Testing YouTube's 1080p HD Offering
On November 12, YouTube announced that "1080p HD Is Coming to YouTube." In this article, I'll describe the type of file you should upload to trigger 1080p encoding, analyze the 1080p files created by YouTube, and detail the other files created by YouTube in addition to the 1080p file.
My workflow was simple; I uploaded four 1920x1080 files to YouTube: one a 1080i file in HDV format, the others 1080p files in H.264 format, encoded at about 10Mbps. Then I went to YouTube and started downloading the files via the Firefox plug-in Download Helper.
YouTube encoded all four files into 1080p H.264 format. I used several tools to analyze the files, starting with Jerome Martinez's excellent MediaInfotool, which is available for both Mac and Windows. Here I learned the basics:
• email@example.com fps
• High Profile, Level 4
• CABAC enabled
• Data rate 3,514
• Bits/(Pixel*Frame): 0.057
By way of comparison, as discussed in my article YouTube does 720P HD using H.264, YouTube's 720p video was encoded at 2Mbps, for a Bits/(Pixel*Frame) of 0.072. The decrease in Bits/(Pixel*Frame) doesn't mean that the quality is worse; rather, it tends to prove that H.264, like all video codecs, is more efficient at higher resolutions. In any event, if the Bits/(Pixel*Frame) of your video is greater than 1.0, you may be able to cut the video data rate with no loss of perceived quality.

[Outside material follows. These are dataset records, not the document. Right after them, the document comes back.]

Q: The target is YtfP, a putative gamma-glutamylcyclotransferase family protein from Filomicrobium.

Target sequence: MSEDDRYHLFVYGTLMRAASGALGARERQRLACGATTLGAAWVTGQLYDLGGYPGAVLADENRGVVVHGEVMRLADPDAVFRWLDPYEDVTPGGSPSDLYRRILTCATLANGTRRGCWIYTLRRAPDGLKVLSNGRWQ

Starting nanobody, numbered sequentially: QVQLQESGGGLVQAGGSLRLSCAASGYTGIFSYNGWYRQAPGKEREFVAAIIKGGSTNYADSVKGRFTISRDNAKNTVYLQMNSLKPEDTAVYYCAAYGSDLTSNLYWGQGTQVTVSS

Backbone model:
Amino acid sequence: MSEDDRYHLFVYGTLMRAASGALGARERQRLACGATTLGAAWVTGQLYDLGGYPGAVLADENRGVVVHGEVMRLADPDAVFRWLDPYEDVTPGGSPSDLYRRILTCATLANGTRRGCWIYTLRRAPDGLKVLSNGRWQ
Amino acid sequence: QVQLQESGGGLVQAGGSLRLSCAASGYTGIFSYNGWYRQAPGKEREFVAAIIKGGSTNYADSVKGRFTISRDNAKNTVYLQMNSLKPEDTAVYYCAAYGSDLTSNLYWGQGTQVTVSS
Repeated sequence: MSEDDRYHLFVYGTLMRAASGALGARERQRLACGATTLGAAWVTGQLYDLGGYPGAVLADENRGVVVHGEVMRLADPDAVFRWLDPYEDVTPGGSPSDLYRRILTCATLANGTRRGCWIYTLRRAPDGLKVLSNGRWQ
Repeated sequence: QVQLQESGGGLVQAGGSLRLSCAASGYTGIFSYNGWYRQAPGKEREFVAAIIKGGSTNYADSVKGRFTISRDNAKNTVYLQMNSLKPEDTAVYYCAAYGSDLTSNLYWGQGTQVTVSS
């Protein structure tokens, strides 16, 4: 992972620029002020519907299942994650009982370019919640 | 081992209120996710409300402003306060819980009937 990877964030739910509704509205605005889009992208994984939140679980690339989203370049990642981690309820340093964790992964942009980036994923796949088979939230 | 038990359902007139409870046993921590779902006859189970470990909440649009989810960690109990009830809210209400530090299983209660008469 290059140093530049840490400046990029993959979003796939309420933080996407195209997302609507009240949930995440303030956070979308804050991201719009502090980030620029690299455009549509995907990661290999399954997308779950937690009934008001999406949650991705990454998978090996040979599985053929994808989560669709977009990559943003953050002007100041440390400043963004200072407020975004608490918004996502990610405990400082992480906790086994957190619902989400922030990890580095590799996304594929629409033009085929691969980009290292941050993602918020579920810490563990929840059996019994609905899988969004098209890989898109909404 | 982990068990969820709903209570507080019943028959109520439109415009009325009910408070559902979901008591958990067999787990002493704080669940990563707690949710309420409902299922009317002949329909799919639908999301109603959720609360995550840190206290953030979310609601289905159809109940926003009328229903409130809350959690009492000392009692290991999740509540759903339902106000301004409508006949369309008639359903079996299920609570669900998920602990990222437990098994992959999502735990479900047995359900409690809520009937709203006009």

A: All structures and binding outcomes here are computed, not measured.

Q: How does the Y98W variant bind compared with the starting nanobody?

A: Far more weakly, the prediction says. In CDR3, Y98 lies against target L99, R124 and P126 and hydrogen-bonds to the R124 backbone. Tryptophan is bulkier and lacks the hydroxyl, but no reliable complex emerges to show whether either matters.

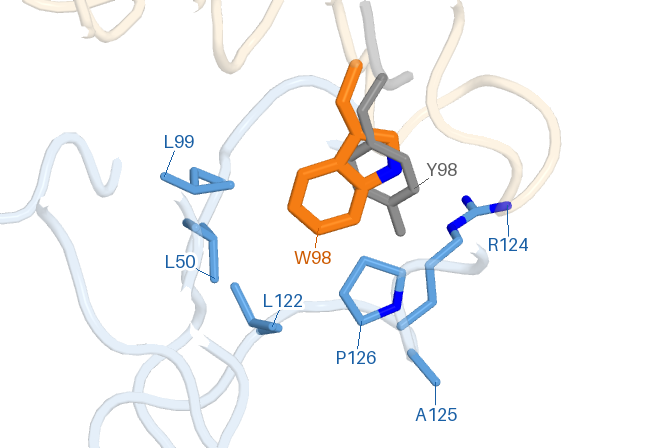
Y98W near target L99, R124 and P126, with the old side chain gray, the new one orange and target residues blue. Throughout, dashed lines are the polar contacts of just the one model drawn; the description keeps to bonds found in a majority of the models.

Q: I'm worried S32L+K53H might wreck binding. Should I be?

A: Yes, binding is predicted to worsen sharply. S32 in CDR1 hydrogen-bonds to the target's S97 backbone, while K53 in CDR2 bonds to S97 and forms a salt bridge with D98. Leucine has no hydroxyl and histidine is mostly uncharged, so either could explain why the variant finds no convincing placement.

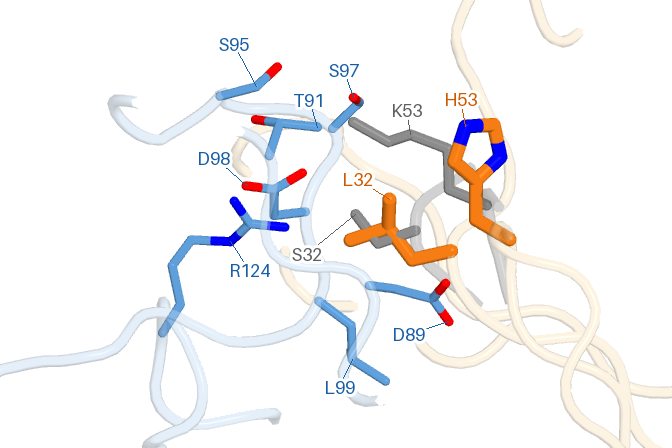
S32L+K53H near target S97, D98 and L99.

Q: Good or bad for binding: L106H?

On the audio front, MediaInfo revealed that YouTube produced the stereo audio at 125Kbps (compared to 93Kbps for 720p), encoding with the AAC Low Complexity codec.
Other File Details
What else can we tell about the file? A quick look with Inlet Technologies' Semaphore product reveals a couple of interesting details.
First, YouTube uses a keyframe every two seconds or so; I personally use and recommend a keyframe setting of ten seconds. Second, according to Semaphore, YouTube isn't using any B-frames, just P- and I-frames. When I originally tested YouTube's 720p encodes, Semaphore revealed that YouTube was inserting two B-frames between P- and P-frames, and between I- and P-frames. I retested that file and reached the same conclusion, then tested two 720p YouTube files uploaded after that time and found that YouTube wasn't using any B-frames in those either.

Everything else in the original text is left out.